La situation budgétaire des départements

Dans son dernier rapport annuel sur la situation financière des collectivités territoriales, la Cour des comptes alerte sur la « détérioration globale de la situation financière des collectivités » au cours de l’année 2023, imputé notamment à l’inflation et au recul du marché de l’immobilier. Les sages de la rue Cambon soulignent également la forte augmentation des dépenses d’investissements sur les huit premiers mois de l’année 2024, en hausse de 13,1 %.

Avec une épargne brute qui a progressé de 1,4 milliard d’euros, les communes et les intercommunalités s’en sortent le mieux. La situation des régions se stabilise, avec un léger repli par rapport à 2022. En revanche, les départements ont vu leur épargne se dégrader très fortement, avec un recul de 4,7 milliards d’euros. Leurs finances sont prises en tenailles entre le poids des politiques sociales dont ils ont la charge, par le jeu des transferts de compétences, et la baisse des revenus qu’ils tirent des droits de mutation à titre onéreux (DMTO) sur les transactions immobilières. La dernière loi de finance est venue amortir cette tendance en revalorisant le montant des DMTO, mais la situation des départements reste alarmante.

« La difficulté de contractualiser, c’est qu’il n’y a plus de confiance entre l’Etat et les collectivités »

« Je ne suis pas opposé à ce que les collectivités participent à l’effort de redressement des comptes publics, mais cela doit se faire à un niveau acceptable et sur la base d’un principe de justice territoriale », martèle le sénateur centriste Bernard Delcros, président de la délégation aux collectivités territoriales. « Derrière les moyennes parfois flatteuses, il y a des écarts très importants, à la fois entre les types de collectivités et les territoires où vous n’avez pas les mêmes niveaux de croissance économique et démographique »

« Le principe d’un contrat ne me choque pas. Nous allons entrer à partir de 2026, dans un nouveau cycle électoral. Si l’on veut donner de la visibilité aux élus – disons au moins sur trois ans – il faudra bien le formaliser d’une manière ou d’une autre », poursuit l’élu. Même prudence du côté de Patrick Kanner, le chef de file des élus socialiste au Palais du Luxembourg. « Je suis favorable à la notion de contrat, à condition que ce ne soit pas un contrat léonin », explique-t-il. « Les contrats de Cahors ne nous ont pas laissé un bon souvenir. »

« Tout dépend de ce qu’on y mettra. Les contrats de type Cahors ressemblaient davantage à une mise sous tutelle. Aujourd’hui, la difficulté de contractualiser, c’est qu’il n’y a plus de confiance entre l’Etat et les collectivités », pointe Stéphane Sautarel. « Pour qu’il y ait du contenu, il faudra au moins y aborder deux sujets : le niveau de dotation et la fiscalité locale », souligne-t-il.
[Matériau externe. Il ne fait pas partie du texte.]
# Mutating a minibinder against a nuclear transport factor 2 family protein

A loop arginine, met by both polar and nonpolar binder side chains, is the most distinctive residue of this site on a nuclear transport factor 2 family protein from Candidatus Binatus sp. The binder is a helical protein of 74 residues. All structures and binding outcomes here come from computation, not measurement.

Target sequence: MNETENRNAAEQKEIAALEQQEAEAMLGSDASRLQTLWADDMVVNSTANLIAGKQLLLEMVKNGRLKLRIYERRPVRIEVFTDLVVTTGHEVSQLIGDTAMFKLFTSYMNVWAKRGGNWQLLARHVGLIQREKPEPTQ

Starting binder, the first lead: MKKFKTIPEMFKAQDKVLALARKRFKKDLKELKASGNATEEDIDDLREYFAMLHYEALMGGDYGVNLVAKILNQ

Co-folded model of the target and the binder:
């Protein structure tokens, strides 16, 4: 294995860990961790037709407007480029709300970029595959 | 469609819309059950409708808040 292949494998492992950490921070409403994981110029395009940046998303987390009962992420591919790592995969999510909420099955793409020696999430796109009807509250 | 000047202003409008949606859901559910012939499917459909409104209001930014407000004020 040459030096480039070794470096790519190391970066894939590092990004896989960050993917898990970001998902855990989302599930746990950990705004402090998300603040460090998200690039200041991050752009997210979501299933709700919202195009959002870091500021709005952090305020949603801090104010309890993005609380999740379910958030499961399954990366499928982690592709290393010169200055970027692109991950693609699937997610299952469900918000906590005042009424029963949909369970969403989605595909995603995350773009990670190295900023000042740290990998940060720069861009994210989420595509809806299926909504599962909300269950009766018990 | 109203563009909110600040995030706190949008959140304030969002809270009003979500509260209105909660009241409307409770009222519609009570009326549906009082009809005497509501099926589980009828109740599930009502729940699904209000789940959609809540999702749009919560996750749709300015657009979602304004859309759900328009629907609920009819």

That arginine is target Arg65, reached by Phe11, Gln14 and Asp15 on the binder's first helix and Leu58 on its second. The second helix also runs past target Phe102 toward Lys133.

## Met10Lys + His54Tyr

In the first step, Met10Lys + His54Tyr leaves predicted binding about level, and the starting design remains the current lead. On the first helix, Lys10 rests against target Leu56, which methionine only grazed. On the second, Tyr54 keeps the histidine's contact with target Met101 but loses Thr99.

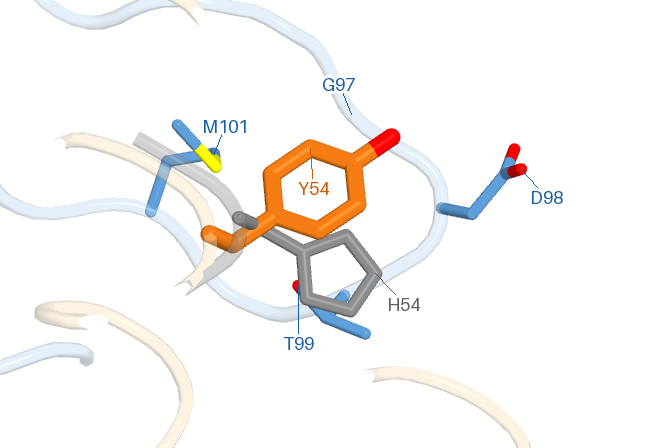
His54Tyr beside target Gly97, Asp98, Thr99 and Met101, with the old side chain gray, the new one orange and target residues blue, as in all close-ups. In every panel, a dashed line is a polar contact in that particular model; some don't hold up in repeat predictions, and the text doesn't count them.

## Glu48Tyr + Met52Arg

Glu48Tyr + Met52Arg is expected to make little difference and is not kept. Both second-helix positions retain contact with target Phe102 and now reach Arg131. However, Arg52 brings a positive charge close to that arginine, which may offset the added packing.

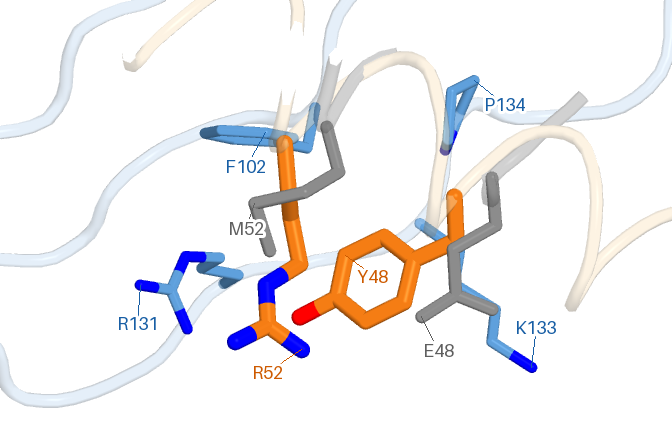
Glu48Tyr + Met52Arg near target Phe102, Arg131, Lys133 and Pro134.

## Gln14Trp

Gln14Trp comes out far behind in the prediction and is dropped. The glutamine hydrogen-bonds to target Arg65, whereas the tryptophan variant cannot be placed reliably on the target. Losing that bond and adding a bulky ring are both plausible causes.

Rétablir un « lien fiscal »

C’est une revendication récurrente du côté des collectivités : la création d’une nouvelle contribution territoriale, qui viendrait notamment participer au financement du bloc communal et amortir la suppression de la taxe d’habitation, dont beaucoup estiment que la compensation par des fractions de TVA n’est pas au niveau. Devant les députés, Amélie de Montchalin s’est dite favorable au rétablissement « d’un lien fiscal entre tous les habitants des communes et les élus ».
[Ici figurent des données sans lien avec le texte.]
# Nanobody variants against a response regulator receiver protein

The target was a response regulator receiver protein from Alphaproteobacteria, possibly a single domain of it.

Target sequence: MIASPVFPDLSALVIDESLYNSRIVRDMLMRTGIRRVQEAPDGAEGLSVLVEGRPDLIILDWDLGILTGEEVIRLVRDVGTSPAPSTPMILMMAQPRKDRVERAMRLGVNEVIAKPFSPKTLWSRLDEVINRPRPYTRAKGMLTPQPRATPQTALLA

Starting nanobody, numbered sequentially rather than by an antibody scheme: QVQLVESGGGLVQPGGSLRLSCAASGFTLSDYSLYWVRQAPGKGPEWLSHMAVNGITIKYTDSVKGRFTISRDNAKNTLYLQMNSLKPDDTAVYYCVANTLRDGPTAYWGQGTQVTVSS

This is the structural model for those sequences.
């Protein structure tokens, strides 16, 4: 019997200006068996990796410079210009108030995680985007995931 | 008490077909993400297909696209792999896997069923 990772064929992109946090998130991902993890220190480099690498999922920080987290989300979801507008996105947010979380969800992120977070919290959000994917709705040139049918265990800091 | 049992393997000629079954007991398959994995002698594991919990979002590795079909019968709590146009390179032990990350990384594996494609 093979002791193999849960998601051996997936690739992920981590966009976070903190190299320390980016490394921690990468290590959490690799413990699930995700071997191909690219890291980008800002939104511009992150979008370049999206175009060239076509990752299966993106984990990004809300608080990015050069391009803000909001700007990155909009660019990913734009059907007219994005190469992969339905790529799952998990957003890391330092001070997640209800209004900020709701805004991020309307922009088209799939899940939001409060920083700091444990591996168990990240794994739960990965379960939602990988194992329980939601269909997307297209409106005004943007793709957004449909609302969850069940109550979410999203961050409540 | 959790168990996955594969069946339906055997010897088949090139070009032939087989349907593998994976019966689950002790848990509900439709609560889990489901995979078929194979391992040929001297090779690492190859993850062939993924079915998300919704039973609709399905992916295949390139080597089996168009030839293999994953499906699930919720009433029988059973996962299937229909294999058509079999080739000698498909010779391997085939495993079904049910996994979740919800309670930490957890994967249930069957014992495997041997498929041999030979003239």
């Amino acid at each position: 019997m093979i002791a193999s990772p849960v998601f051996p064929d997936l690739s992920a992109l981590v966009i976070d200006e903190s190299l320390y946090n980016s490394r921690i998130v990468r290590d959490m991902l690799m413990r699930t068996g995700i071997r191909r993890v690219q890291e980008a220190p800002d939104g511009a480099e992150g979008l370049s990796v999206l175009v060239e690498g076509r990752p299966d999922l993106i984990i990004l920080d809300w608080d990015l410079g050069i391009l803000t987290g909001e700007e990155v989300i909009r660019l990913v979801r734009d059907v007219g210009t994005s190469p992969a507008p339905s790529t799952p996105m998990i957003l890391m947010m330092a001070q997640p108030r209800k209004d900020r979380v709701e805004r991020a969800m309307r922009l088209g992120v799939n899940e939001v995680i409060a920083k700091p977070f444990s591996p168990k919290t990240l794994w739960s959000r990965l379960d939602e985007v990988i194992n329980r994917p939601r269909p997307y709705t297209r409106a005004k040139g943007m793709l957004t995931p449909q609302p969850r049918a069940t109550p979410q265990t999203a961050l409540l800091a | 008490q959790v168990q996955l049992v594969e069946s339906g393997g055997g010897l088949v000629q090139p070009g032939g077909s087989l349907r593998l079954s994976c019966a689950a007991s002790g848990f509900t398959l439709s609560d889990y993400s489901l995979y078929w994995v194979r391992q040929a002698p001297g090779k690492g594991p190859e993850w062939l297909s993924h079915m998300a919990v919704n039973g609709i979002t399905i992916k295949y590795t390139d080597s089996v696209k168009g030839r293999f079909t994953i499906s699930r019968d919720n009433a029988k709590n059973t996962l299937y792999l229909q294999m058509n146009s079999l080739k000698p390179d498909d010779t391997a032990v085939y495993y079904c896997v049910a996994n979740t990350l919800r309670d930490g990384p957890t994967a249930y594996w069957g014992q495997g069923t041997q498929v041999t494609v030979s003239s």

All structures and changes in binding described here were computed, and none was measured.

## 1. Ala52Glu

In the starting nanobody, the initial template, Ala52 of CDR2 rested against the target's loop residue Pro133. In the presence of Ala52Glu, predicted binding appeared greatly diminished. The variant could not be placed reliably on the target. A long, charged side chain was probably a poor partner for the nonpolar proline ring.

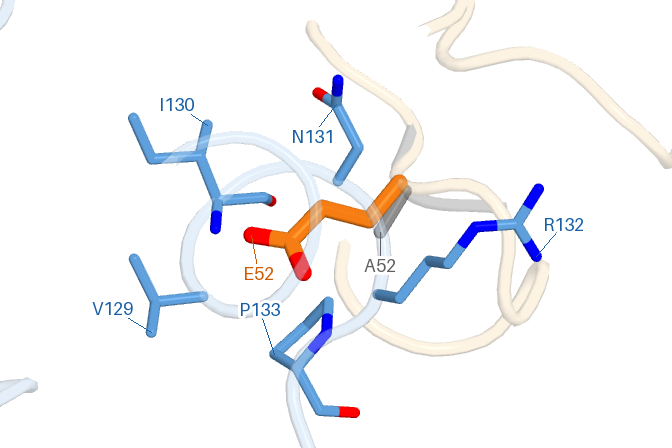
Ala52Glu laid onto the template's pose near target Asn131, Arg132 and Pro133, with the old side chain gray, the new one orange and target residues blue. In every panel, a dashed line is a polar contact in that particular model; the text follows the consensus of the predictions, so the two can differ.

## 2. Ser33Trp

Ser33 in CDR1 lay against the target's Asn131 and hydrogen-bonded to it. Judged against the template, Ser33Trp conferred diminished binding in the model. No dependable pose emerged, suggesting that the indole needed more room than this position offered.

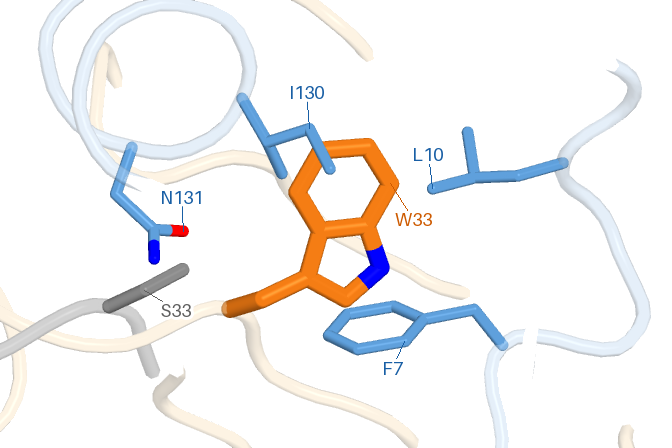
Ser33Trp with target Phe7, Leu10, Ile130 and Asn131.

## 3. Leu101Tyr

Ce sujet pourrait être débattu lors de la prochaine conférence de financement des territoires, qui avait été initialement annoncée pour avril. « Nous avons des solutions à trouver dans l’immédiat pour le budget 2026, sur les ressources, la visibilité et la contribution à la réduction du déficit… La question de la fiscalité locale mérite aussi d’être soulevée, mais ce débat demande plus de temps. Nous n’allons pas mettre sur pied une réforme concertée en trois mois », avertit néanmoins Bernard Delcros.